En todos los hombres hay una cuota de patriotismo y esa es la que hay que exaltar al máximo mediante el trabajo ideológico-educativo.

La inteligencia se cultiva y desarrolla; permite determinar y elegir las mejores decisiones que es necesario y posible adoptar en cada momento para alcanzar los mejores resultados, de conformidad con las condiciones histórico concretas imperantes. Se debe impedir que se pierda inteligencia alguna sin cultivar y desarrollar.
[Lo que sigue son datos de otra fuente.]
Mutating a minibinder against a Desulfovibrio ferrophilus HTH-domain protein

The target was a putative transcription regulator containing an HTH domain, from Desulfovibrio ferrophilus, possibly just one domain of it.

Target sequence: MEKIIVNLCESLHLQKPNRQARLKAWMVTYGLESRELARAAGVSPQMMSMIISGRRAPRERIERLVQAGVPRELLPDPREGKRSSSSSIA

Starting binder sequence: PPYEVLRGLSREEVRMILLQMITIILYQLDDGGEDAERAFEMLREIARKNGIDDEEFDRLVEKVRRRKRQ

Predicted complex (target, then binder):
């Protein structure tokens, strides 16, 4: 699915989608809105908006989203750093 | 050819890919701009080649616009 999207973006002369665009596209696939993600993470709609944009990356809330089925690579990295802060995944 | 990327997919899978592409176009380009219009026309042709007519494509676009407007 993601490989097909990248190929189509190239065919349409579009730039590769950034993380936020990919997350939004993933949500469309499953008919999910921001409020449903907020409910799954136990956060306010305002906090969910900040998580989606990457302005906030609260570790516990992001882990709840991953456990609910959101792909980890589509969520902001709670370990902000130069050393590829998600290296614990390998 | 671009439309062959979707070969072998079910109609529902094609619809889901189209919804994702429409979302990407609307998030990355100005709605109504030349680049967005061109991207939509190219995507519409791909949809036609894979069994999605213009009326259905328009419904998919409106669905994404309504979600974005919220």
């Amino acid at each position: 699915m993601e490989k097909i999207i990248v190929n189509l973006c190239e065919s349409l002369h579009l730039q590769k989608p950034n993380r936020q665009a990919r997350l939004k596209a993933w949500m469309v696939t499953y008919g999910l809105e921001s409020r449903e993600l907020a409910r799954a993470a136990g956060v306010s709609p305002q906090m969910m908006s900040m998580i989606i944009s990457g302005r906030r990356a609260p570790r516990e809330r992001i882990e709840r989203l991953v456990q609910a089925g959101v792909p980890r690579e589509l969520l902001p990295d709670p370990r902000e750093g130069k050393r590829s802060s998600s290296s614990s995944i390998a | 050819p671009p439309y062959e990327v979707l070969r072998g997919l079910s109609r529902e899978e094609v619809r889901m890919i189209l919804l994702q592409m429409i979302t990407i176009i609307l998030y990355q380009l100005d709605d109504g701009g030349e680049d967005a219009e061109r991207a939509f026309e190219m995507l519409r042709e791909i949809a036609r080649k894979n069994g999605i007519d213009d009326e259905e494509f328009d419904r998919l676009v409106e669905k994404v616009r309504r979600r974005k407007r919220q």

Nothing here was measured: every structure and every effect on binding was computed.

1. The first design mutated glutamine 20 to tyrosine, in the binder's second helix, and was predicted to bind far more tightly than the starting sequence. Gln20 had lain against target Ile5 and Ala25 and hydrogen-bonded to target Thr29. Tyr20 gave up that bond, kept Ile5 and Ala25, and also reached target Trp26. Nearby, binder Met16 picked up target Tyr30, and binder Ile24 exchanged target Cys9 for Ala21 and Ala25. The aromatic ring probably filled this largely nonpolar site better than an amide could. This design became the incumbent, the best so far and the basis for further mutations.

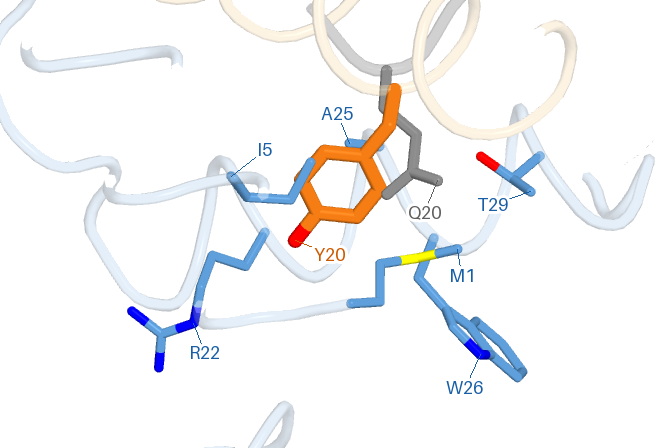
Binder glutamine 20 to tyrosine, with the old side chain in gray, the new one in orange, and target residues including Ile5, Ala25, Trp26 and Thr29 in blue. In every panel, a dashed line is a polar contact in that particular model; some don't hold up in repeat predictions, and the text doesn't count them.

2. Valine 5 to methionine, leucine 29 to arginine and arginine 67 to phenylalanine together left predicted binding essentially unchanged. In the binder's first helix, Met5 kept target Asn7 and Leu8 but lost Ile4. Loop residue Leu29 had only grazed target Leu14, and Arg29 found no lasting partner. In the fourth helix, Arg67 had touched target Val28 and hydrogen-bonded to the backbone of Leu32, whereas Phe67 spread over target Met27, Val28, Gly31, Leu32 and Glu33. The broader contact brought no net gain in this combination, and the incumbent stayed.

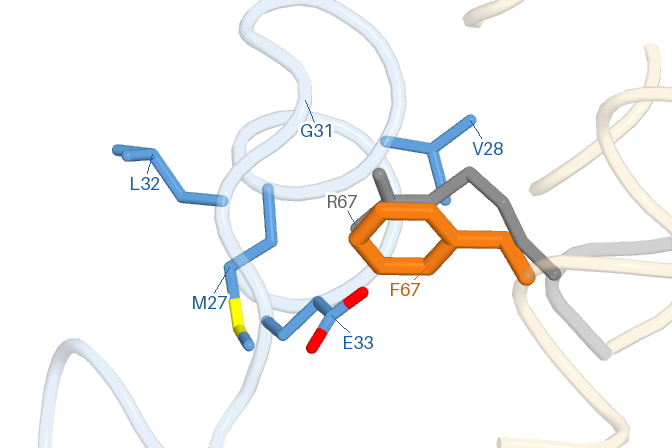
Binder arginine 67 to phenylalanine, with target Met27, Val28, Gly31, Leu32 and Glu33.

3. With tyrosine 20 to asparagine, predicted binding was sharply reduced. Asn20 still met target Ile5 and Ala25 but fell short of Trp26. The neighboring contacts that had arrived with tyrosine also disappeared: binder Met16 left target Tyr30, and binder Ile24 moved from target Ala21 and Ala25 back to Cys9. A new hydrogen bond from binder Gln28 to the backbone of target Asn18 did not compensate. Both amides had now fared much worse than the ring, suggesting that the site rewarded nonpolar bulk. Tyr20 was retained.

Si muchos pueblos del mundo con diferentes ideologías, costumbres, religiones, modos de vida e idiosincrasias, han realizado proezas increíbles a través de la historia, con patriotismo e inteligencia, como cuando los países de América del Sur y Cuba se independizaron de la metrópoli española; la hoy desaparecida Unión Soviética venció heroicamente al fascismo; Viet Nam infligió una aplastante derrota al país militarmente más poderoso de la tierra; Angola rechazó la invasión sudafricana y preservó su independencia, y Namibia y Sudáfrica obtuvieron su liberación de los sostenedores del apartheid, estamos convencidos que la corrupción también puede ser derrotada por aquéllos pueblos que se lo propongan firmemente.

El combate a la corrupción es una batalla viable, pero larga y difícil, mediante la cual debemos hacernos el propósito de, unidos y solidarios todos, lograr en primerísimo lugar, con patriotismo e inteligencia, que impere en nuestros pueblos la justicia social. Si esto no se logra, no venceremos a la corrupción.

Erradicar la corrupción es un deber de nuestra generación al cual no tenemos derecho a faltar, porque en ello está la supervivencia de la humanidad, de los ricos y de los pobres, de los débiles y de los poderosos; no permitamos que el mundo sea globalizadamente ingobernable en un futuro cercano, por el imperio de la corrupción.